Lors de mon passage, j’ai eu l’occasion de visiter les installations du Club de tennis Saguenay Arvida avec Pierre Tremblay, l’un de mes anciens collègues arbitres et conjoint de Caroline Delisle. J’ai pu apprécier pourquoi l’événement saguenéen était reconnu pour son accueil. Le salon des joueuses, le salon des commanditaires, la salle des arbitres, le coin des bénévoles ; tout est sur la coche. D’ailleurs, Pierre me soulignait que les arbitres qui viennent de l’extérieur surveillent la date du tournoi à Saguenay pour faire leur horaire tellement ils apprécient leur séjour ici.

J’ai aussi vu la salle où les techniciens travaillent pour la diffusion sur Internet de toutes les rencontres. C’est assez impressionnant. Rémi et les membres de son équipe sont tellement performants que l’an dernier, ils ont également fait Drummondville et ils se préparent l’an prochain pour aller à Granby, où on a investi dans un logiciel pour le tableau du tournoi qui fait l’envie de plusieurs. Même l’organisation de la Coupe Rogers regarde la façon de faire de l’équipe de Saguenay.

J’ai aussi parlé avec les deux professionnels du club, Jean-Arnaud Poirel et Caroline Delisle, qui sont très fiers de la présentation d’un tel tournoi à Saguenay, mais surtout de l’équipe de bénévoles derrière la réussite de l’événement et sa reconnaissance à travers le monde. Ils peuvent dire mission accomplie quand ils voient Madison Keys, Bianca Andreescu, Angelique Kerber, Johanna Konta, Alison Riske et quelques autres. Actuellement, dix filles du top-100 mondial sont passées ici, au Club Saguenay Arvida.

La maison du curling 

Après le Challenger Banque Nationale, le secteur Arvida va vivre la semaine prochaine un autre événement d’envergure, soit le Championnat canadien de curling mixte. Ça fait une décennie que l’on n’a pas vu un tournoi aussi important. La compétition aura lieu au Foyer des Loisirs et regroupera 14 équipes de partout à travers le Canada. Il y aura deux groupes de sept équipes et les quatre meilleures après le tournoi à la ronde vont accéder à la ronde des médailles. Ça débute le dimanche 3 novembre ; il y aura des rondes de matchs chaque jour à 9 h 30, à 14 h et à 19 h. À 21 h 30, ce sera un spectacle dans la zone aménagée au mini-aréna.

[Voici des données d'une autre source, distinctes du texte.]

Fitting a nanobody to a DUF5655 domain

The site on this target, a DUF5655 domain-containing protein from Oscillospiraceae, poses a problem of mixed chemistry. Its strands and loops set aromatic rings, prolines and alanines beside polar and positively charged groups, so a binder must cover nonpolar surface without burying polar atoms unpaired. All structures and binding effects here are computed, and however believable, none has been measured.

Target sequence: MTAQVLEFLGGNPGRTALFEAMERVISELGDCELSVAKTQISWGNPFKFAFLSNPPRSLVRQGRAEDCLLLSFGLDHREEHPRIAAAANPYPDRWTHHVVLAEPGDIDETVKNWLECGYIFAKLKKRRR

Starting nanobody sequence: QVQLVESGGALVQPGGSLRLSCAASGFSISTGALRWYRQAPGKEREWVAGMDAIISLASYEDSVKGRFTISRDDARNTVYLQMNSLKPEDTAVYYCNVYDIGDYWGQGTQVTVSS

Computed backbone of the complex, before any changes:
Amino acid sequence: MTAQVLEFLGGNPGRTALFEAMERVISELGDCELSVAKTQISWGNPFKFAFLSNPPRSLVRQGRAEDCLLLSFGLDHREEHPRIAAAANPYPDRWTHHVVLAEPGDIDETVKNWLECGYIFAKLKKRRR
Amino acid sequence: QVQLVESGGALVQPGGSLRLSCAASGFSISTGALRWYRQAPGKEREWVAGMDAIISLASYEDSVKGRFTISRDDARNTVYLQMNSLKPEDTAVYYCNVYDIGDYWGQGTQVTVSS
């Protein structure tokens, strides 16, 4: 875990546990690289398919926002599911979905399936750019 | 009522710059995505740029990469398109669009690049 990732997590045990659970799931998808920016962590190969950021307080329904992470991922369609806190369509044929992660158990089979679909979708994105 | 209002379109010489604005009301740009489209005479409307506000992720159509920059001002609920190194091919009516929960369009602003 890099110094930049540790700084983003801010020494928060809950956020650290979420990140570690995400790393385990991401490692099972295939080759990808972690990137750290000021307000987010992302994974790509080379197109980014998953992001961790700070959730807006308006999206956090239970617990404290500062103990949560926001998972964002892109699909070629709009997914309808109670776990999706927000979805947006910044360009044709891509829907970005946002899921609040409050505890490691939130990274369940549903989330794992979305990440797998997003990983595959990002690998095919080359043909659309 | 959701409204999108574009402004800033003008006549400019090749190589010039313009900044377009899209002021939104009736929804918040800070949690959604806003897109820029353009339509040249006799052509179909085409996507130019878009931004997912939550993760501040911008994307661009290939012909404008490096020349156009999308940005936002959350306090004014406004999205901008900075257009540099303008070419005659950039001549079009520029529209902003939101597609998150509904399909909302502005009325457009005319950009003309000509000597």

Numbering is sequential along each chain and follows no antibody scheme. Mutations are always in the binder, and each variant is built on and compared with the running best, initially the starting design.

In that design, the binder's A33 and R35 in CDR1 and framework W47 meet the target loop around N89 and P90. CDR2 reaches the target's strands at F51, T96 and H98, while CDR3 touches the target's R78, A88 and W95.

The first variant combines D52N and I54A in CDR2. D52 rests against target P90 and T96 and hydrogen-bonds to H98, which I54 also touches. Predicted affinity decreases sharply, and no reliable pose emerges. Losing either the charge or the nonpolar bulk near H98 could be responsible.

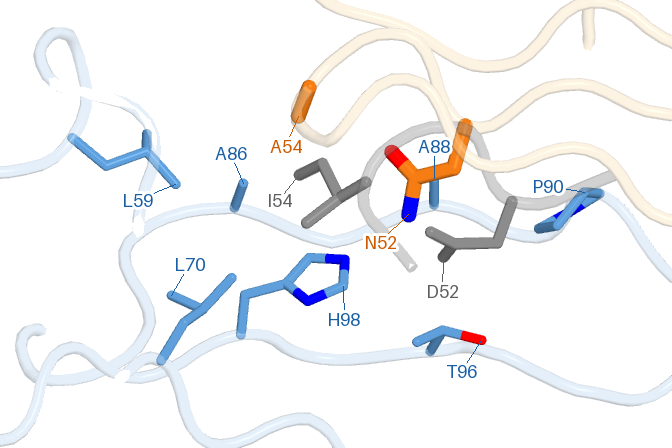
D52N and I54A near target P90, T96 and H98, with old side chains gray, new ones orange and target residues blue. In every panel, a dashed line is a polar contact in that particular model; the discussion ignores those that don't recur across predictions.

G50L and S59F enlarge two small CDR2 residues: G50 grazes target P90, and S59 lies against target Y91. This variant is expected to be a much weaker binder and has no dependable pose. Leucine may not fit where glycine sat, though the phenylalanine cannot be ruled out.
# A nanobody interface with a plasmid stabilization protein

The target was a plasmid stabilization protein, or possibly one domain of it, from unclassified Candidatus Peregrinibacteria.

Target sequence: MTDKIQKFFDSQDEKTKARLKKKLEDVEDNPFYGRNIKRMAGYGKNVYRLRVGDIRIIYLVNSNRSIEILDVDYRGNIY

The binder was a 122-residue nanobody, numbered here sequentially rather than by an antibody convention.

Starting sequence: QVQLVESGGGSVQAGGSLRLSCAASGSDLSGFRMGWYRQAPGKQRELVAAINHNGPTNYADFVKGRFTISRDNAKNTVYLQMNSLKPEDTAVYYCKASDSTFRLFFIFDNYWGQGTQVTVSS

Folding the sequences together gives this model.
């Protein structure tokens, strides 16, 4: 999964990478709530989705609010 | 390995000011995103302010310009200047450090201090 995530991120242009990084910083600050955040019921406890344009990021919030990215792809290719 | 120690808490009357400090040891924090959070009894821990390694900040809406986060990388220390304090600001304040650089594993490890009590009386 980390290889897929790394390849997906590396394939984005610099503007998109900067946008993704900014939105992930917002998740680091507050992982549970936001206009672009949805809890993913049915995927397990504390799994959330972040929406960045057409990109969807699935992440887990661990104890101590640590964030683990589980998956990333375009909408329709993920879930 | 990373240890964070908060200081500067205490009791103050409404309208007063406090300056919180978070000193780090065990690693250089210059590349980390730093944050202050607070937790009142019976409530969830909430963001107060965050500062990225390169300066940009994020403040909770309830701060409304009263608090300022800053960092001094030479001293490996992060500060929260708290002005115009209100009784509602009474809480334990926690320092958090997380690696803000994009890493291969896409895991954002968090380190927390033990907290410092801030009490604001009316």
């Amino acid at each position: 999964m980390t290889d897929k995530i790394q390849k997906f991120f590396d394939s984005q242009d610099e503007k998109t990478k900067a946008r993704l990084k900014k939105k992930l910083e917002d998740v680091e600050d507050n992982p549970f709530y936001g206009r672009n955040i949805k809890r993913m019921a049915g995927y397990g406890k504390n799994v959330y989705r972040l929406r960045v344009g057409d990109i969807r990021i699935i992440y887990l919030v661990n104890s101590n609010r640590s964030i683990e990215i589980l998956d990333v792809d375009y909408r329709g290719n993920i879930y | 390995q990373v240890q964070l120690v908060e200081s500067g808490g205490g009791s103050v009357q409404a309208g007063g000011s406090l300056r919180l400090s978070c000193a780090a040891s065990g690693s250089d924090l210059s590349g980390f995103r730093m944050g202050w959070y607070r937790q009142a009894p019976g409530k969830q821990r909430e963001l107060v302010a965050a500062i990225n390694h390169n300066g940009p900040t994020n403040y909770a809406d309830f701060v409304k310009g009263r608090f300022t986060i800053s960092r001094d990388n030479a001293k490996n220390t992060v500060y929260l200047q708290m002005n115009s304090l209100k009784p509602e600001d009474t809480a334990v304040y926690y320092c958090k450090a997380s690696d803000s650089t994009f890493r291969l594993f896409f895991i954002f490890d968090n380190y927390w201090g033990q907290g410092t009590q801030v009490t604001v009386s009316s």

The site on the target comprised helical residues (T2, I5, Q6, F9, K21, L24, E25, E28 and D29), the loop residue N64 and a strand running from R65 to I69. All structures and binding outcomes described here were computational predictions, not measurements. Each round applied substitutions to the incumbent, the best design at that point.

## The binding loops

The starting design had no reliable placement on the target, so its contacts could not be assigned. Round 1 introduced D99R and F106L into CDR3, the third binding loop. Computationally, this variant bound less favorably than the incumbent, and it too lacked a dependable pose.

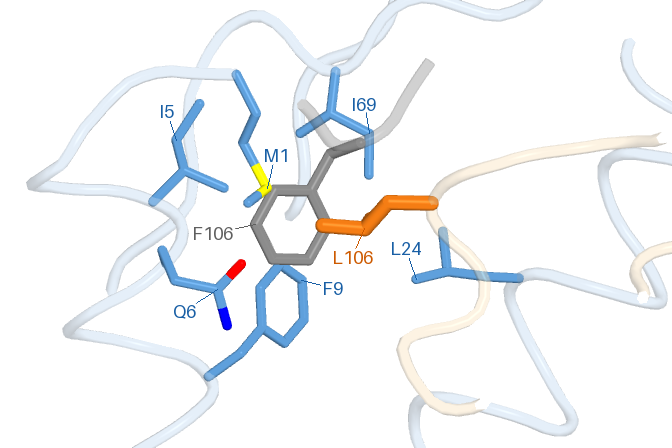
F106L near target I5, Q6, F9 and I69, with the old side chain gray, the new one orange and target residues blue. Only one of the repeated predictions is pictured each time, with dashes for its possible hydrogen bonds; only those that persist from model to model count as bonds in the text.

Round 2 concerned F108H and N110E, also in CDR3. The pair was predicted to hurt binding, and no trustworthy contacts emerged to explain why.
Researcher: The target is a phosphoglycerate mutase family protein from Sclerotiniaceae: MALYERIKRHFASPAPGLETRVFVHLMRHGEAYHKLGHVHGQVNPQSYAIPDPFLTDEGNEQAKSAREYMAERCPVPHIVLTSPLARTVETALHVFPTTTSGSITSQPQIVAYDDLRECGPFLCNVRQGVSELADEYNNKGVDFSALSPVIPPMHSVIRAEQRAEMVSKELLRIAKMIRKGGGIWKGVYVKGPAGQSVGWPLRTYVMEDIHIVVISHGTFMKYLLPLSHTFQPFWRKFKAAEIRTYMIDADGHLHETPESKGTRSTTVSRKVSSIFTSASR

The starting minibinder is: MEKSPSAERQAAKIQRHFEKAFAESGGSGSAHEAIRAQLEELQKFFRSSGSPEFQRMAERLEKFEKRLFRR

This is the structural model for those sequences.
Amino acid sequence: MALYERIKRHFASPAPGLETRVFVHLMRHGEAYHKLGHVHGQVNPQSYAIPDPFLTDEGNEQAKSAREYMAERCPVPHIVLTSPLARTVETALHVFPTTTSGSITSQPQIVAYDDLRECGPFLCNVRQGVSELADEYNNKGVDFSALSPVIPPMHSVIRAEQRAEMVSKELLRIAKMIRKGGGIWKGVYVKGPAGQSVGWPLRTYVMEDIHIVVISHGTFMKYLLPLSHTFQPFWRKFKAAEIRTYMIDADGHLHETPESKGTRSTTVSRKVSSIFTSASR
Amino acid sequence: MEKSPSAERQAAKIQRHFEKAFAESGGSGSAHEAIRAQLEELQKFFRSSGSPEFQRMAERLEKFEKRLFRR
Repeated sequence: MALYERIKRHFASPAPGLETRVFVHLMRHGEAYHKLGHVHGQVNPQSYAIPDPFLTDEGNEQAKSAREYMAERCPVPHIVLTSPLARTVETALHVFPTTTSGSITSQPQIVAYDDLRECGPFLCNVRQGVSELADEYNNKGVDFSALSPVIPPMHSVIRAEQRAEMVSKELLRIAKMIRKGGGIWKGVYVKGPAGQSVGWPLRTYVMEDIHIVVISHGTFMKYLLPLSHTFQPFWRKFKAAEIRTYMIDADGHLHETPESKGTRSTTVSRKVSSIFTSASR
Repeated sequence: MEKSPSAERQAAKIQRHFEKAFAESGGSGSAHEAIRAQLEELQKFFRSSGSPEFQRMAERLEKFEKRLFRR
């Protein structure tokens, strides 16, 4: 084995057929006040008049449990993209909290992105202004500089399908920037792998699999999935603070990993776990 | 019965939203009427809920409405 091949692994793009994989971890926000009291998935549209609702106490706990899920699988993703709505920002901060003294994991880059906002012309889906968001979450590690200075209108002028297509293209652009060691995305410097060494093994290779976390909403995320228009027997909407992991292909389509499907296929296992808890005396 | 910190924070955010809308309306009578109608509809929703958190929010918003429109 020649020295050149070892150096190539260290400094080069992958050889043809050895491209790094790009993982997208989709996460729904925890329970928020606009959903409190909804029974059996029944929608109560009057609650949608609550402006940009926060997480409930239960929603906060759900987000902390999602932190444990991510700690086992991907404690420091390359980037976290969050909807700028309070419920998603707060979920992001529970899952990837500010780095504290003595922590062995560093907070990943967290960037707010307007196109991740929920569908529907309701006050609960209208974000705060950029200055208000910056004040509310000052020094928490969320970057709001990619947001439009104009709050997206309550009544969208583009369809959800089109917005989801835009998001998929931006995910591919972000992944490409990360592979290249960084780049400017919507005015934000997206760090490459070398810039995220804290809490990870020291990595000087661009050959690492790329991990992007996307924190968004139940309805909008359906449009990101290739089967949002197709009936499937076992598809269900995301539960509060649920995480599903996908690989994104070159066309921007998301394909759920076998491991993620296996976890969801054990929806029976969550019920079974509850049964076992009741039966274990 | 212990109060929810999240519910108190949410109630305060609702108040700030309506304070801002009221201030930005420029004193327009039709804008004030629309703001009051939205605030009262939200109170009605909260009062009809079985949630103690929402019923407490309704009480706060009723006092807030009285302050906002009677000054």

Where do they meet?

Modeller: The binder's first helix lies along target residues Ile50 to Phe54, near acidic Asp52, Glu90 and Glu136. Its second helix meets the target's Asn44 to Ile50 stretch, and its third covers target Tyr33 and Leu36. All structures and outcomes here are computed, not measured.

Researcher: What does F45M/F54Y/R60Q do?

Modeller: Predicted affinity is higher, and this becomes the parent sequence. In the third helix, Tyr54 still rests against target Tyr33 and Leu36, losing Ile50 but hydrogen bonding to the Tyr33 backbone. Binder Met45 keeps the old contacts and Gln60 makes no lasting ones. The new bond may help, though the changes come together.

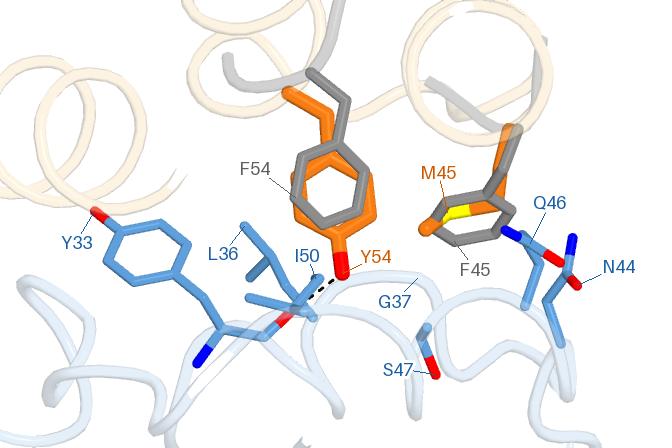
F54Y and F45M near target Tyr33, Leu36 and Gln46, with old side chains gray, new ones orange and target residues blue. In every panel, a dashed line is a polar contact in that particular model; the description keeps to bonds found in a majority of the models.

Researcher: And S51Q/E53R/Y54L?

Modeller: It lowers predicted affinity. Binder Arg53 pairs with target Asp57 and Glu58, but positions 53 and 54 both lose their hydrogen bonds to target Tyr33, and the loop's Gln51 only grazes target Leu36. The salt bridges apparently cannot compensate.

Il y aura plusieurs curleurs et curleuses très connus, comme Grand Odishaw, qui participera à son 22e Championnat canadien ; Colleen Jones, qui a déjà remporté le Championnat du monde féminin ; Jamie Koe, de la célèbre famille Koe, qui a participé à plusieurs Championnats canadiens. Sa soeur Kerry Galusha sera aussi du tournoi. Ce sera une belle brochette du monde du curling !

Le Québec, représenté par Jean-Sébastien Roy, aura également dans ses rangs la Chicoutimienne Emilie Desjardins comme cinquième joueuse. Ce tournoi est une initiative de son père, Robert Desjardins, qui en a obtenu l’organisation l’an dernier.